(Stored items)
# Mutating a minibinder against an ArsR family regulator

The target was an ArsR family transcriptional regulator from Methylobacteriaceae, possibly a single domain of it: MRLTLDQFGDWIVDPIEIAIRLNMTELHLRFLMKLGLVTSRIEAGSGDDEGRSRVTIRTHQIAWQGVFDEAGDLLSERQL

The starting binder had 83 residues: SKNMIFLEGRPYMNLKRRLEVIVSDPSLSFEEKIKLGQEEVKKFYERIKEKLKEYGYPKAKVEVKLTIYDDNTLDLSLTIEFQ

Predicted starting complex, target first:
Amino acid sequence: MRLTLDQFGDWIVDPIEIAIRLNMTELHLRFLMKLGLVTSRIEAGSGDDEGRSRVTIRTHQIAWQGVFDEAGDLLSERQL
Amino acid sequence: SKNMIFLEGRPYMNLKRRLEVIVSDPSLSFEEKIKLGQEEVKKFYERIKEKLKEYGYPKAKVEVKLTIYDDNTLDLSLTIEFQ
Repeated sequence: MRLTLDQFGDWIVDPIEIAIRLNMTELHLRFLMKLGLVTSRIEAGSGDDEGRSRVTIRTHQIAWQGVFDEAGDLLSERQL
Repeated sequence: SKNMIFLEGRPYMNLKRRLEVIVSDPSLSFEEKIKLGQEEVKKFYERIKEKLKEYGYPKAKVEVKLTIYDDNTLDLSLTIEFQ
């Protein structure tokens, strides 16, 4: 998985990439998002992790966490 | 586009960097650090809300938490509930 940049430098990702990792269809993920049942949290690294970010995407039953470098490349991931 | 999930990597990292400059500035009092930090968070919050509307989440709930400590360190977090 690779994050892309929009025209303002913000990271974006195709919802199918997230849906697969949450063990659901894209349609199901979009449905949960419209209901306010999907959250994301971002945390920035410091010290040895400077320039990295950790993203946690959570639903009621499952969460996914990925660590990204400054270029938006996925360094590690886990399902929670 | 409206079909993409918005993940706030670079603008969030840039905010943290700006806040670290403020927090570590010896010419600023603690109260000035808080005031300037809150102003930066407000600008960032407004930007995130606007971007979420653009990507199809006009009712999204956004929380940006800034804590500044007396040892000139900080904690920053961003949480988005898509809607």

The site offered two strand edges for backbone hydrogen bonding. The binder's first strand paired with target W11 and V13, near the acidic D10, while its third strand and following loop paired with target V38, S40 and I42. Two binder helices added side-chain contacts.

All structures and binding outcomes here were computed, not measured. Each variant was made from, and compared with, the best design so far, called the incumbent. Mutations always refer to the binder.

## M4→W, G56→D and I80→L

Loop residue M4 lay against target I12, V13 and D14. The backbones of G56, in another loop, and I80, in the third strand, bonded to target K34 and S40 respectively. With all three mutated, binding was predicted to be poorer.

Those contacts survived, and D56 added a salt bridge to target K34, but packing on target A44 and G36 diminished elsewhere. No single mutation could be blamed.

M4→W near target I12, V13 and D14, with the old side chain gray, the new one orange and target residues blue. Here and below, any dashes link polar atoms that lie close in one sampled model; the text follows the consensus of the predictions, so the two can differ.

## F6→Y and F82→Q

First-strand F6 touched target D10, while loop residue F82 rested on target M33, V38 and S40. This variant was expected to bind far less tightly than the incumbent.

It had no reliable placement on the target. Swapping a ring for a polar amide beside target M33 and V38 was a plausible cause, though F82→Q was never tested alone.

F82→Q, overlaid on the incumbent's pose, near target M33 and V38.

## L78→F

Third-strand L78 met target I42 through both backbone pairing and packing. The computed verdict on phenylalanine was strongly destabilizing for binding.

EXERCISE BRIEF
Nothing outside the span should appear: transcribe the lines from the one containing "## F6→Y and F82→Q" through the last line of the records.

ANSWER TO THIS TASK
## F6→Y and F82→Q

First-strand F6 touched target D10, while loop residue F82 rested on target M33, V38 and S40. This variant was expected to bind far less tightly than the incumbent.

It had no reliable placement on the target. Swapping a ring for a polar amide beside target M33 and V38 was a plausible cause, though F82→Q was never tested alone.

F82→Q, overlaid on the incumbent's pose, near target M33 and V38.

## L78→F

Third-strand L78 met target I42 through both backbone pairing and packing. The computed verdict on phenylalanine was strongly destabilizing for binding.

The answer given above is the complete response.